Assigned task:
Write out exactly the lines from the one that contains "Colleague: The working design, by" down to the last line of the material below, keeping both ends and omitting pictures.

Information shown:
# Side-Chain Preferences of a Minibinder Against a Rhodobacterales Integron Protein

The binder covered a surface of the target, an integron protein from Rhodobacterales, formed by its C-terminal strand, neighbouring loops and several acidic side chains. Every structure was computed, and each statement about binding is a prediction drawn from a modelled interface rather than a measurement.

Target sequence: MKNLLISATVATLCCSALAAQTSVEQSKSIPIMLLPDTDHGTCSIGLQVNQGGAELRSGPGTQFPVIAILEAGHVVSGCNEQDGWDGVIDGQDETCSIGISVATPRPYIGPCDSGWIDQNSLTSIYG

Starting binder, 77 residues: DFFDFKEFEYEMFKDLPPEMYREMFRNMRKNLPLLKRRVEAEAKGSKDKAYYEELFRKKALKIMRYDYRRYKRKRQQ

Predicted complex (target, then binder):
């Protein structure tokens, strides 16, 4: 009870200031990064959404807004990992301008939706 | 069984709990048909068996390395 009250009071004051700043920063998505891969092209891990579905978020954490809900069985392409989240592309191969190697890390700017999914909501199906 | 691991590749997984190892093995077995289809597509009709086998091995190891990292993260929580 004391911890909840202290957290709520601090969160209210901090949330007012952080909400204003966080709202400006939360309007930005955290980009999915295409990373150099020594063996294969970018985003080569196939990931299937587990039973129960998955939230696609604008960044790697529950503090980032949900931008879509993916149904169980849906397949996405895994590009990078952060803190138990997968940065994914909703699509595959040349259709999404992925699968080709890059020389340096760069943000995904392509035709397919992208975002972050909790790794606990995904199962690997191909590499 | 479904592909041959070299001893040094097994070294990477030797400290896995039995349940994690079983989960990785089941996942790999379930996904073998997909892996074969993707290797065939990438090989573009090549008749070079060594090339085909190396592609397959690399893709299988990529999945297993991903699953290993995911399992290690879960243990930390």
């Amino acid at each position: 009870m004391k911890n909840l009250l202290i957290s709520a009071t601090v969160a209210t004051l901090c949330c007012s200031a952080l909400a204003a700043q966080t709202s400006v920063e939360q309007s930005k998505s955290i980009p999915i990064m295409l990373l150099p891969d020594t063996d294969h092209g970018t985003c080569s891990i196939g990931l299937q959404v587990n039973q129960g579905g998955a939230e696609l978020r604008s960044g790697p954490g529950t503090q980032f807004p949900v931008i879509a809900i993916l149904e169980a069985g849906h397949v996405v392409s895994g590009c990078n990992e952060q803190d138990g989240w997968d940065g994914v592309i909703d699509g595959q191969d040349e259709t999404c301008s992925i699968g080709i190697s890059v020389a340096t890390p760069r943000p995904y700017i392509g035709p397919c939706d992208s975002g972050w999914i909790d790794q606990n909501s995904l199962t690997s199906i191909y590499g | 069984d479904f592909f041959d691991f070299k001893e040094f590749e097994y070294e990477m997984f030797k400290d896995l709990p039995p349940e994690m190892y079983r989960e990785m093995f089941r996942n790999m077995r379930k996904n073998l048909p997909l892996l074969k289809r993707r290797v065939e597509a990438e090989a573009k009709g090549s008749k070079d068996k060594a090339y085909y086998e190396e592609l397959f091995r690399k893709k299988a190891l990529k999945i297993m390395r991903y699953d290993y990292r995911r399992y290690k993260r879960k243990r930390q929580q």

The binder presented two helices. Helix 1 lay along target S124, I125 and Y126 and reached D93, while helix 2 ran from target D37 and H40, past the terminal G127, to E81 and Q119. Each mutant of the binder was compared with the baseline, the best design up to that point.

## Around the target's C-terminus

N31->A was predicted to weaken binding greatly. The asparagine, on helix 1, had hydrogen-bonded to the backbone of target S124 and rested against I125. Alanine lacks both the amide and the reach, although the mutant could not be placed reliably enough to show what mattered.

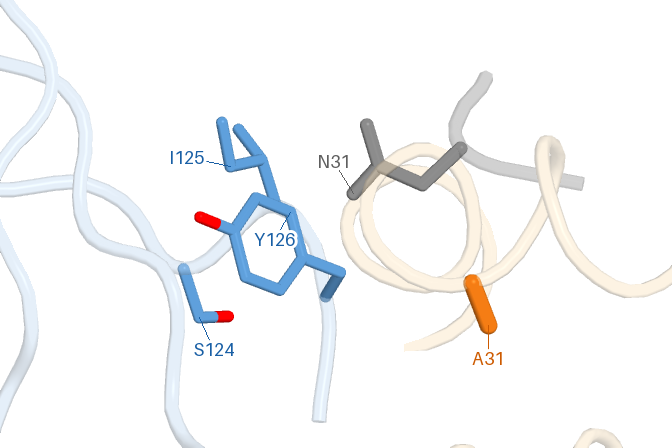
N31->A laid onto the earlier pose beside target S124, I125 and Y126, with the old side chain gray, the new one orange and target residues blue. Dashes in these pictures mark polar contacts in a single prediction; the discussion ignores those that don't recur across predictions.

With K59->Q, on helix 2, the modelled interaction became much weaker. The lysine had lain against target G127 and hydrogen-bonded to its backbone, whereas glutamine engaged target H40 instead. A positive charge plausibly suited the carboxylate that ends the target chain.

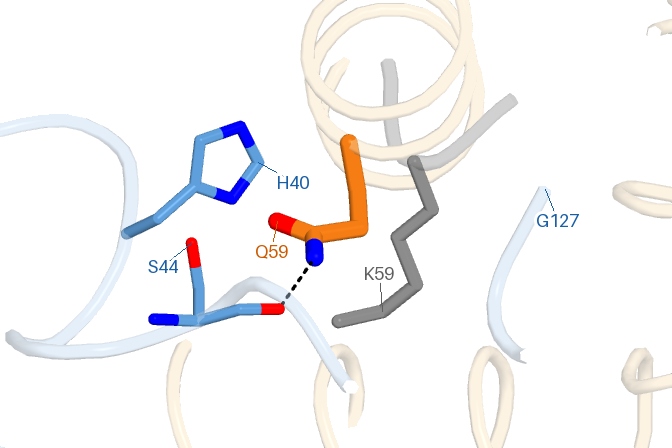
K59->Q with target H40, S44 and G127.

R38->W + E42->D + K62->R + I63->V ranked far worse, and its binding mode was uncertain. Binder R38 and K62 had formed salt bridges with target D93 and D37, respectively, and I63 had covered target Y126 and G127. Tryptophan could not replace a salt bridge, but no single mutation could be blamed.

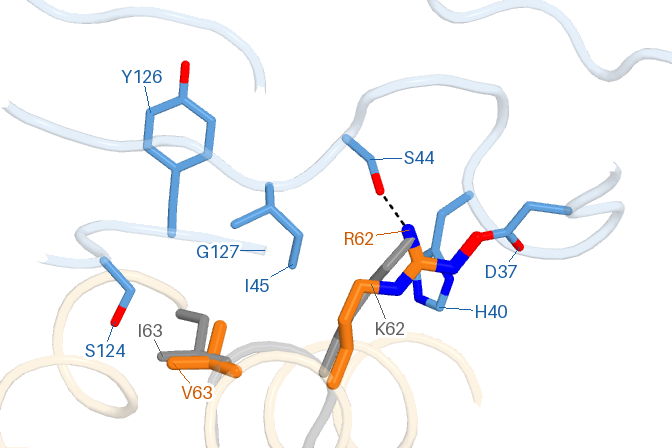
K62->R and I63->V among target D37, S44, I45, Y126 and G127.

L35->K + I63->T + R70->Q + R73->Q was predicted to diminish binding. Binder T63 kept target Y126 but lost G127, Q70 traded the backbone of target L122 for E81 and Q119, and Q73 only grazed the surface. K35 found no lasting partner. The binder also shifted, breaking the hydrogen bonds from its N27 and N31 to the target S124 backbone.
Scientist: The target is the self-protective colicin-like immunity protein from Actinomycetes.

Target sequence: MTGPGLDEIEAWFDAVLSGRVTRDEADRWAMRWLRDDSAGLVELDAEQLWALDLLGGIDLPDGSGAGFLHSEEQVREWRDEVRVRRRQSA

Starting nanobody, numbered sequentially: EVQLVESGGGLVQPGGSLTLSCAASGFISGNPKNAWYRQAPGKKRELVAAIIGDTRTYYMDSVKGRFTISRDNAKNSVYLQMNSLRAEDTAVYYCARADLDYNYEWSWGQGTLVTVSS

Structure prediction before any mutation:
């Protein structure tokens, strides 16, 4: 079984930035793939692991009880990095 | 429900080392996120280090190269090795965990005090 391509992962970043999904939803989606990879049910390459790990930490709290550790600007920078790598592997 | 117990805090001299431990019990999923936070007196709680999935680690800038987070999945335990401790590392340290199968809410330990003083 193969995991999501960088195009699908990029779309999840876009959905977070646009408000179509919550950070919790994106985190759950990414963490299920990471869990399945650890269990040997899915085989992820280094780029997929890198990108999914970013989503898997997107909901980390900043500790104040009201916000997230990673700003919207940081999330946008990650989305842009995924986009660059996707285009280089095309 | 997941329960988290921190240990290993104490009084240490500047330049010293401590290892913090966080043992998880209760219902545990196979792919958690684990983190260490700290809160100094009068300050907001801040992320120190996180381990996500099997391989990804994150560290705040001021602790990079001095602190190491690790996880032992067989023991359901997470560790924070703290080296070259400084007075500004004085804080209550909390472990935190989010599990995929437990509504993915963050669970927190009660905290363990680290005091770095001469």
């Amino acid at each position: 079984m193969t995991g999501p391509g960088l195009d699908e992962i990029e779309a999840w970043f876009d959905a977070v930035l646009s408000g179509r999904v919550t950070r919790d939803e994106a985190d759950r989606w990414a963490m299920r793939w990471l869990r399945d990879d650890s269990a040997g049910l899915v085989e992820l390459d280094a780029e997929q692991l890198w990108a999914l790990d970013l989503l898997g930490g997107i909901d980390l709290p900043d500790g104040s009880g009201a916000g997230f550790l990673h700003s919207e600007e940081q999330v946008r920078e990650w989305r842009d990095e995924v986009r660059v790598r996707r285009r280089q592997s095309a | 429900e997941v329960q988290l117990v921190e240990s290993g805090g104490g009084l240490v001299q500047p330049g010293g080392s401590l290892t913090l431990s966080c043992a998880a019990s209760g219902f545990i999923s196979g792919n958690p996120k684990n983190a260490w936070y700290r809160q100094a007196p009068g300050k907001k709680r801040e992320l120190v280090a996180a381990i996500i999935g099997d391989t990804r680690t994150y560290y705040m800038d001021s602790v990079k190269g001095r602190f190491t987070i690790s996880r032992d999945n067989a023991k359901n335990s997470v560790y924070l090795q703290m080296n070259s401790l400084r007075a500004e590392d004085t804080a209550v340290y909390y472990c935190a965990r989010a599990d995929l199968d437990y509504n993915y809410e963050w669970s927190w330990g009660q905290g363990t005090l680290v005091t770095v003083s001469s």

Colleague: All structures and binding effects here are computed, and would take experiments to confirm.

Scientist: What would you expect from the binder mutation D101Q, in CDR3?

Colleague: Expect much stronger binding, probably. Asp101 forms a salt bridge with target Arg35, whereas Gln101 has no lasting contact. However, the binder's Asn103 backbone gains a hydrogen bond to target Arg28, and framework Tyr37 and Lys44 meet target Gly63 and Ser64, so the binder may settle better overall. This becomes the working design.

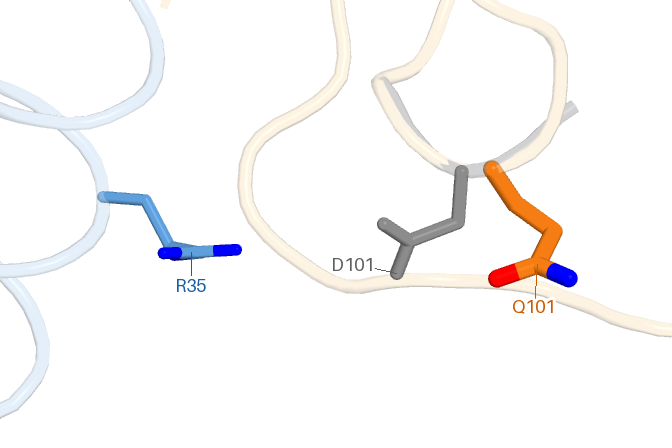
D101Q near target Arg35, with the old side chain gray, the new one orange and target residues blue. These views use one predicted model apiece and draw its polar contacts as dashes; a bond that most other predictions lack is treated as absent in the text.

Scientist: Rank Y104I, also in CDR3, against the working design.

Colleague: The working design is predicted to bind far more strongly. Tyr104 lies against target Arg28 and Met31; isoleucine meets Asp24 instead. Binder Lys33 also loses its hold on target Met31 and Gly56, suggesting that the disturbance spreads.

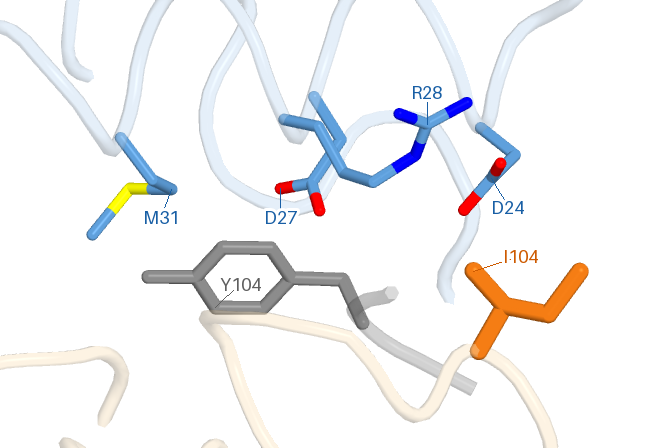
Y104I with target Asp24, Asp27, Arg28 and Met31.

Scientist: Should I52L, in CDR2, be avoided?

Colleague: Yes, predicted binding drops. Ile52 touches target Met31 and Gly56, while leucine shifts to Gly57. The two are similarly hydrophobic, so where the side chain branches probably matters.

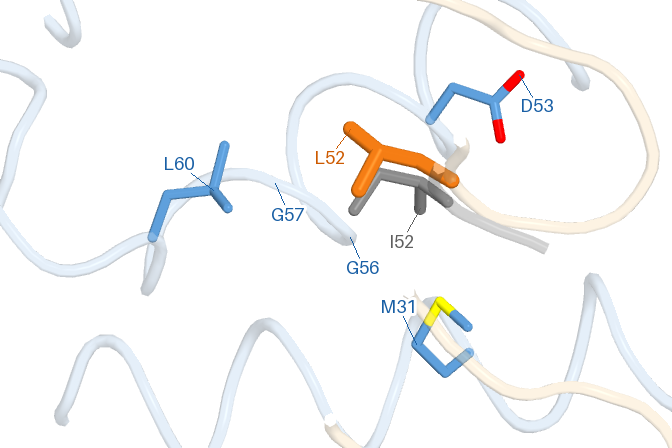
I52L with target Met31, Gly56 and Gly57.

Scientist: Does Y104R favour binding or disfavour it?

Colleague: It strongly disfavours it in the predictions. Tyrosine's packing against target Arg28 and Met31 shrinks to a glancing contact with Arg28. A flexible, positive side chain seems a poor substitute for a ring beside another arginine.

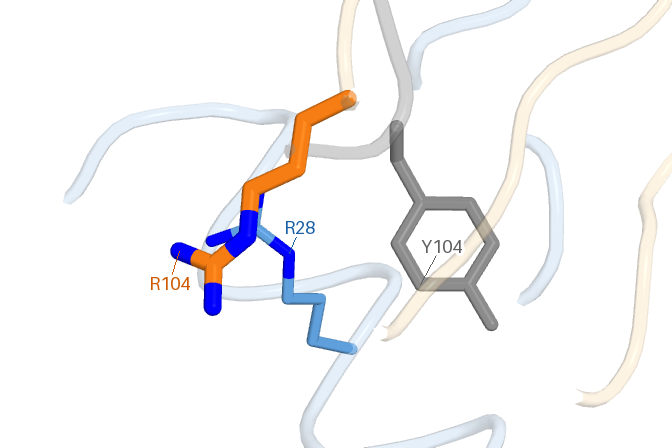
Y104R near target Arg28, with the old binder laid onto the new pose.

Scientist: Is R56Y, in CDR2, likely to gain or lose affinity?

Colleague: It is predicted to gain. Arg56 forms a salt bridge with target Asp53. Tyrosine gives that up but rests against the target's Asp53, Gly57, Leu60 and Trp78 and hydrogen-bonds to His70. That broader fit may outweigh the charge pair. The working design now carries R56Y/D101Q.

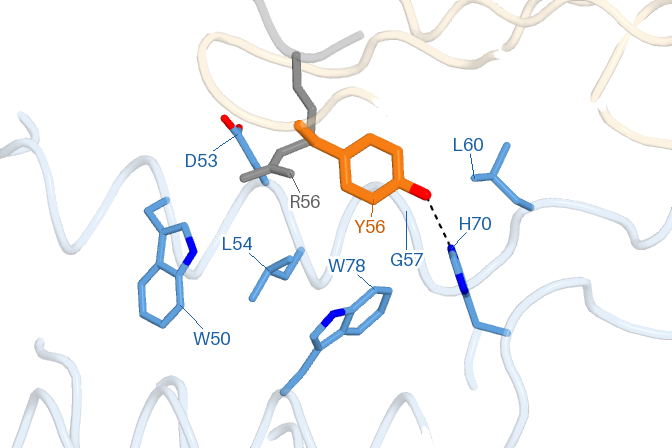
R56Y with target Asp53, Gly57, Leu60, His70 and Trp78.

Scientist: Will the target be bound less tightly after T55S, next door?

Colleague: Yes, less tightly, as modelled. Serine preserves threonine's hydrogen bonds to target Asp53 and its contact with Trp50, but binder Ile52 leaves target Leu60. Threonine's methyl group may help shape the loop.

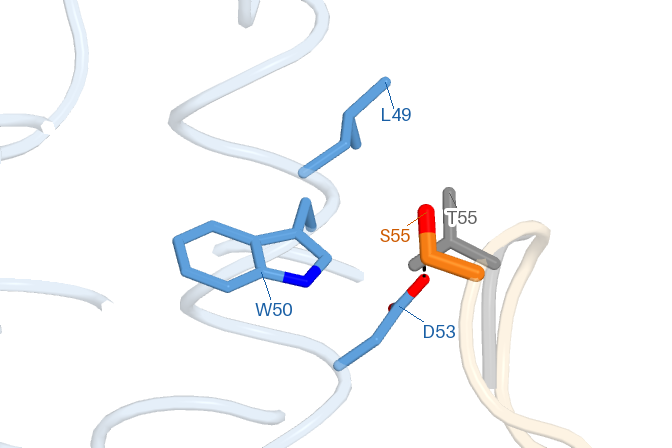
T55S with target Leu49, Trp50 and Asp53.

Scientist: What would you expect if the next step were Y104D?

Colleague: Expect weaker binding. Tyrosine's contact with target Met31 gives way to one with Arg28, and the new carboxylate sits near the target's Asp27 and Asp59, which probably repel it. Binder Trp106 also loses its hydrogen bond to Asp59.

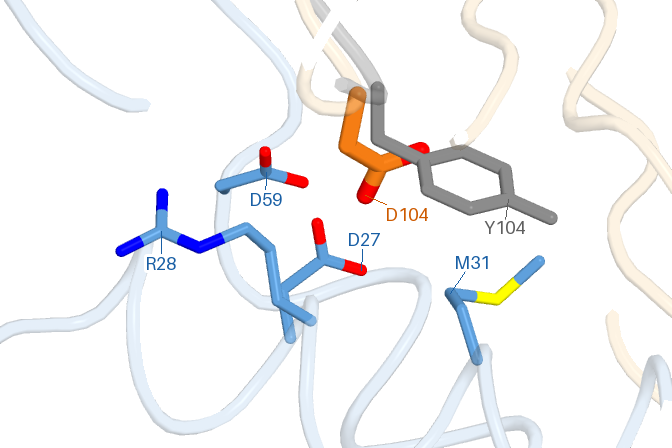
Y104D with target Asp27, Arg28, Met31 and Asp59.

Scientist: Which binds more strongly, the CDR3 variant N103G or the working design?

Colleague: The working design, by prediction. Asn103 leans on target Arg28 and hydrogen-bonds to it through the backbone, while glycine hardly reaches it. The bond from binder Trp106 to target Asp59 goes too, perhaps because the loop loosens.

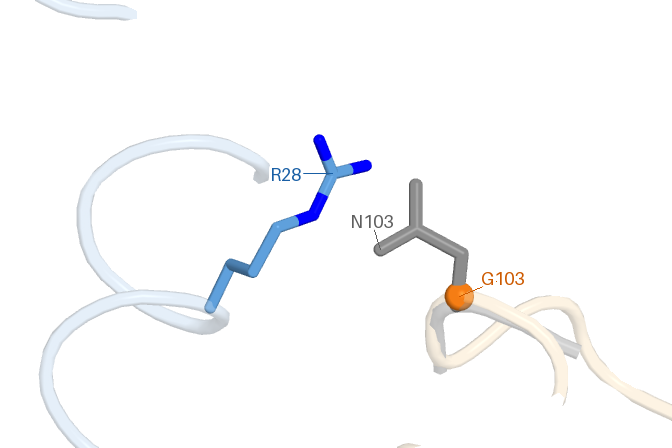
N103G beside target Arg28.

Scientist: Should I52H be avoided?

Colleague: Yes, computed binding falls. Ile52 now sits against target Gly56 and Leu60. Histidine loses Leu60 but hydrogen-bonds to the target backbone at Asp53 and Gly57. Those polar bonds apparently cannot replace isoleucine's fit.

Written solution:
Colleague: The working design, by prediction. Asn103 leans on target Arg28 and hydrogen-bonds to it through the backbone, while glycine hardly reaches it. The bond from binder Trp106 to target Asp59 goes too, perhaps because the loop loosens.

N103G beside target Arg28.

Scientist: Should I52H be avoided?

Colleague: Yes, computed binding falls. Ile52 now sits against target Gly56 and Leu60. Histidine loses Leu60 but hydrogen-bonds to the target backbone at Asp53 and Gly57. Those polar bonds apparently cannot replace isoleucine's fit.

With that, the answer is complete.